LISTED ENTRIES:
-.-.-
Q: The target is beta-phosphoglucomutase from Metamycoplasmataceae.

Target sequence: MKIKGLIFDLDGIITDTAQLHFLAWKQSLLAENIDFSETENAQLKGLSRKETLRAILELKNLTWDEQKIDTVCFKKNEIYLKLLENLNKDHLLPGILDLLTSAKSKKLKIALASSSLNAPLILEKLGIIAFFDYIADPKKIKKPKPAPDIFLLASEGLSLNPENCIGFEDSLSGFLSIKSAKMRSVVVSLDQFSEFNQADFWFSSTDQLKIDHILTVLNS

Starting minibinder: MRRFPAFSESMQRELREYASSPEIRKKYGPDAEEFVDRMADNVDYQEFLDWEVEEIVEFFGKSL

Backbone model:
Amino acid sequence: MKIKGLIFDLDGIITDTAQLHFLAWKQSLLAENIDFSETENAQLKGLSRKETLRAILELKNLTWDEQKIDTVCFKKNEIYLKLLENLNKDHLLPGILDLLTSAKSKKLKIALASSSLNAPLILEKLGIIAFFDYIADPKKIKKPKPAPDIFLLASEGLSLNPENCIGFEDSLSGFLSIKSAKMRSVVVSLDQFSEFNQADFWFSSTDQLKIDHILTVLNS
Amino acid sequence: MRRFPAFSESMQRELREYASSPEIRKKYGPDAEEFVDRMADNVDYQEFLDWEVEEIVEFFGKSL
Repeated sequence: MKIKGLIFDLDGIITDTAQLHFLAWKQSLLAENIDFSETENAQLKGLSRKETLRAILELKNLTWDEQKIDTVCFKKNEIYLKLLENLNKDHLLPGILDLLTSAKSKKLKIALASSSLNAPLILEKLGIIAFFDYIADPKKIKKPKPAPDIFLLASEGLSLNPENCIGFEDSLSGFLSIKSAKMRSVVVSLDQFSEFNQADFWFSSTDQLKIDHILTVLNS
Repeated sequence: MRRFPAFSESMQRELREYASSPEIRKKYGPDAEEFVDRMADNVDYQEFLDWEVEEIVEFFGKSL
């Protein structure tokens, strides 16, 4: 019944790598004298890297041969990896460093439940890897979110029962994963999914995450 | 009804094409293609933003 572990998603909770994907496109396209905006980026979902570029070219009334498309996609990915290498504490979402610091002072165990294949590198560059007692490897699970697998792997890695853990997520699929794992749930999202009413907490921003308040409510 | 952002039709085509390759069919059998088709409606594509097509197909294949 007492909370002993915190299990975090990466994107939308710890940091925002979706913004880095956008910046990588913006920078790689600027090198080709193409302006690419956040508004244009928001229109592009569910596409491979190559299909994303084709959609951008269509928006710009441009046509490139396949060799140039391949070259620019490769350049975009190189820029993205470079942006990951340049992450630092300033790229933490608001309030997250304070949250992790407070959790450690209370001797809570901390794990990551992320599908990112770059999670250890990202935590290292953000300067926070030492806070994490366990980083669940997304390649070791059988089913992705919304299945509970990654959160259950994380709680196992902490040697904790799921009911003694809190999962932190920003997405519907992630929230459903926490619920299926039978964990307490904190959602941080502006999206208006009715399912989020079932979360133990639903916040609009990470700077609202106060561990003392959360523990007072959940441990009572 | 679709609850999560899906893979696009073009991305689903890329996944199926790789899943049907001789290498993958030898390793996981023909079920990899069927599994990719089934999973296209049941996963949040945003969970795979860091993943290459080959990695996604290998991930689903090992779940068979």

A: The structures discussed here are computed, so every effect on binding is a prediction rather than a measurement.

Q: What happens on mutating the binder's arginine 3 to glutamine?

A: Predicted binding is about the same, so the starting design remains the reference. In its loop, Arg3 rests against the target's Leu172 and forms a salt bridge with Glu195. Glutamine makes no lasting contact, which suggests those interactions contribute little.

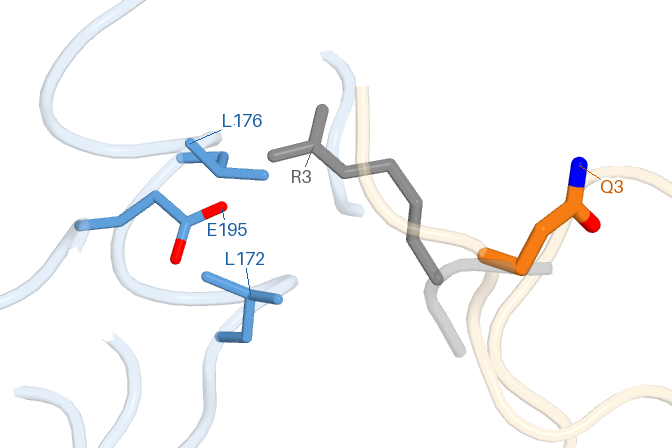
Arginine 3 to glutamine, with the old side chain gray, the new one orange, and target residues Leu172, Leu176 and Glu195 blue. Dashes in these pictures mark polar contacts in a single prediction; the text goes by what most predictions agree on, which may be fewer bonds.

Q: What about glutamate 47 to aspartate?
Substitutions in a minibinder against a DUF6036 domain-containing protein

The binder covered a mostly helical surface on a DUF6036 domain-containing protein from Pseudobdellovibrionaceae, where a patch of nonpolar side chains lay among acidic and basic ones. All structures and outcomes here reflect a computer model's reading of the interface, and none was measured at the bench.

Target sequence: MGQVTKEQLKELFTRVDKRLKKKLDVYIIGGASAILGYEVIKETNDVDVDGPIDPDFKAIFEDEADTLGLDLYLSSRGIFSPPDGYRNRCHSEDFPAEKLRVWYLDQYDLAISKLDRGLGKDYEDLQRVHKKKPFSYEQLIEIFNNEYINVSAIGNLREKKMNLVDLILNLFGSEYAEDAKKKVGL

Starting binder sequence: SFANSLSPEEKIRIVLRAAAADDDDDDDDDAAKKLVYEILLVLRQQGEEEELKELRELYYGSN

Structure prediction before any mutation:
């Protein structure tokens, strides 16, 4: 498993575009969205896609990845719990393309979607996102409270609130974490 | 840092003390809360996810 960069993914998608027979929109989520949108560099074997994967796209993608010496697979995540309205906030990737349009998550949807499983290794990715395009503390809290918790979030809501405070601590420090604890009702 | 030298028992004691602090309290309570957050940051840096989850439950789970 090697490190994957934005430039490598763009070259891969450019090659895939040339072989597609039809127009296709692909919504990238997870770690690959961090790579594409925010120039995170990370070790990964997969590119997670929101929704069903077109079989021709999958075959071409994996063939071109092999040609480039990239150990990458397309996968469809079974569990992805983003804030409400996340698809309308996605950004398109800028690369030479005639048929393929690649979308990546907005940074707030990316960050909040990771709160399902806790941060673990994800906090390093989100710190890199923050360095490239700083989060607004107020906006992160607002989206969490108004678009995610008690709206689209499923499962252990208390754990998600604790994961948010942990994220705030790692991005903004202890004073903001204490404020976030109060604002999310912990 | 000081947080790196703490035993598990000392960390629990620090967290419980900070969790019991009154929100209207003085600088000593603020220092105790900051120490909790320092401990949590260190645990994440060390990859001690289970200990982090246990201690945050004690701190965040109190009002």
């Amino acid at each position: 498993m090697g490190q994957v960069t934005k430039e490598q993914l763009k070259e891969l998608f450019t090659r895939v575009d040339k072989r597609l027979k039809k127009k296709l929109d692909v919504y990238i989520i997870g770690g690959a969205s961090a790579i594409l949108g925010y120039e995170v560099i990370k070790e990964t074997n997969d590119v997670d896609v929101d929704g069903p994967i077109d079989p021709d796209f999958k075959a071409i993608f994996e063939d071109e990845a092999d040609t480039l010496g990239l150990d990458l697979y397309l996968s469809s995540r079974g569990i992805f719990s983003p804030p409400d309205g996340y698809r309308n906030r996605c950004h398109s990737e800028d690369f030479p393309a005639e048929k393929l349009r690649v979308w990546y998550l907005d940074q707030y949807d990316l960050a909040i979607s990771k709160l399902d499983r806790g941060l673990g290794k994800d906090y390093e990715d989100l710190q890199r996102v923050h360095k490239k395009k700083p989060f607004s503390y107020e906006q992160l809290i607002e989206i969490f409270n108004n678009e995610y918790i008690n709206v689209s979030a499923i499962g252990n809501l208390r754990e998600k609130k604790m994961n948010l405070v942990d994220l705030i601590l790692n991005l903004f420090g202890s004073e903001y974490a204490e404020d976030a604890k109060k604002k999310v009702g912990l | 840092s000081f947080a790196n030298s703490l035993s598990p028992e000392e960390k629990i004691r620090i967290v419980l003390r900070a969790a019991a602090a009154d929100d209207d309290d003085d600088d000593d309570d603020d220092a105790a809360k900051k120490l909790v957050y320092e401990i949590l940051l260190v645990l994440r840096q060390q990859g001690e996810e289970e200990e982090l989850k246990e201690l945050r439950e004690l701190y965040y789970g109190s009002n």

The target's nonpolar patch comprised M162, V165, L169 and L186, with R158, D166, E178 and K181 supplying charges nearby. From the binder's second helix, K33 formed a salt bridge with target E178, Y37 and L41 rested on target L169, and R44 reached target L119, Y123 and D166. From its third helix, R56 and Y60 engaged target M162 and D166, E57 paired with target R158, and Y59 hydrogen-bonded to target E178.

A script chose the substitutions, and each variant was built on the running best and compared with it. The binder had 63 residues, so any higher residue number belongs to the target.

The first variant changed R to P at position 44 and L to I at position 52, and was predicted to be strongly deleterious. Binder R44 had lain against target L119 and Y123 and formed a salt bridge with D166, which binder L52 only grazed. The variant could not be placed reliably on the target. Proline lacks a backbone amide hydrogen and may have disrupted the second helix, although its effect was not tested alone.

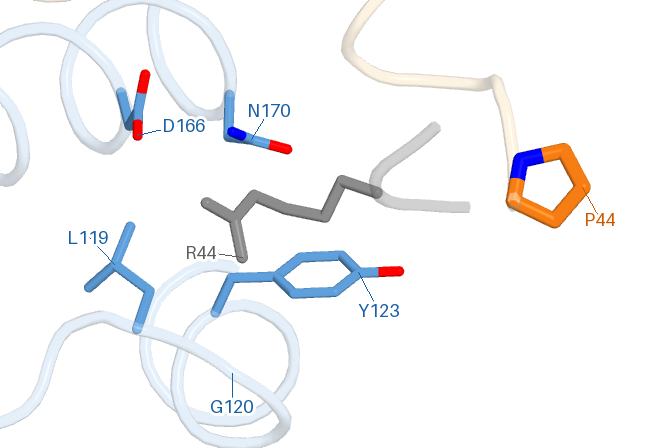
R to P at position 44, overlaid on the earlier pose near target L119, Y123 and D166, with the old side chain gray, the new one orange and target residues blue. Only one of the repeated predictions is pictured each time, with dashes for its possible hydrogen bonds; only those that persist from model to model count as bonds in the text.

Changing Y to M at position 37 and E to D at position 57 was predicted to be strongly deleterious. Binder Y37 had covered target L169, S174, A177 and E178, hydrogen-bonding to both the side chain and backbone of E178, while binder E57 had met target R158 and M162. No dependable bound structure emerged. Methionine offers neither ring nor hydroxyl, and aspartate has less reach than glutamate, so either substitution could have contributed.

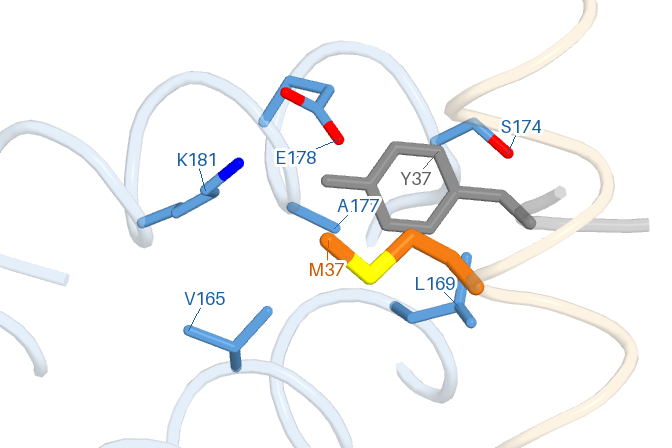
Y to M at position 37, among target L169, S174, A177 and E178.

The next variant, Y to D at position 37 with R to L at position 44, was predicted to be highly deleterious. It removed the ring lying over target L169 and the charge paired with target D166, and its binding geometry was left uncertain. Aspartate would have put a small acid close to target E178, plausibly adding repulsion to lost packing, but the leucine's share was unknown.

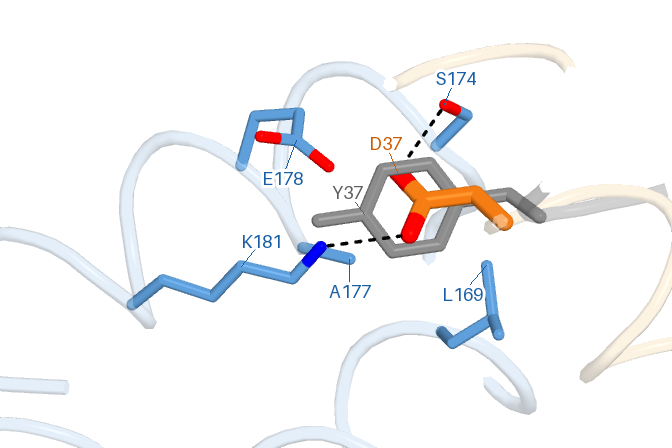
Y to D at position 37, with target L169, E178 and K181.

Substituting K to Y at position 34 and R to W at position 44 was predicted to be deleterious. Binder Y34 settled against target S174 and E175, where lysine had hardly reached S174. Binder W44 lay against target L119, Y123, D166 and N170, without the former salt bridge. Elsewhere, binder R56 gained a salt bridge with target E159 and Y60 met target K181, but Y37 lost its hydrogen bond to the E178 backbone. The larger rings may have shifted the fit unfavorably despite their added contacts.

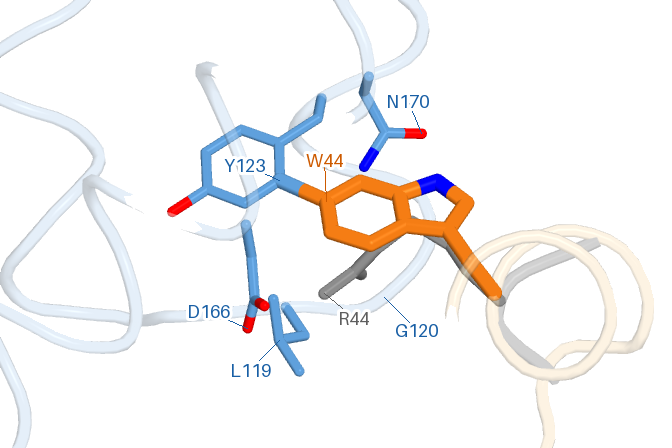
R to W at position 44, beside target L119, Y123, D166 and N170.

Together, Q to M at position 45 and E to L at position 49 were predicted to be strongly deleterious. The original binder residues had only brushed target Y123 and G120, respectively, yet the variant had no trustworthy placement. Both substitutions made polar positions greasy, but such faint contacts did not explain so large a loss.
-.-.-
WORK TO BE COMPLETED: Provide only the count of lines above in which the word "among" occurs.

SOLUTION TO THIS TASK: 2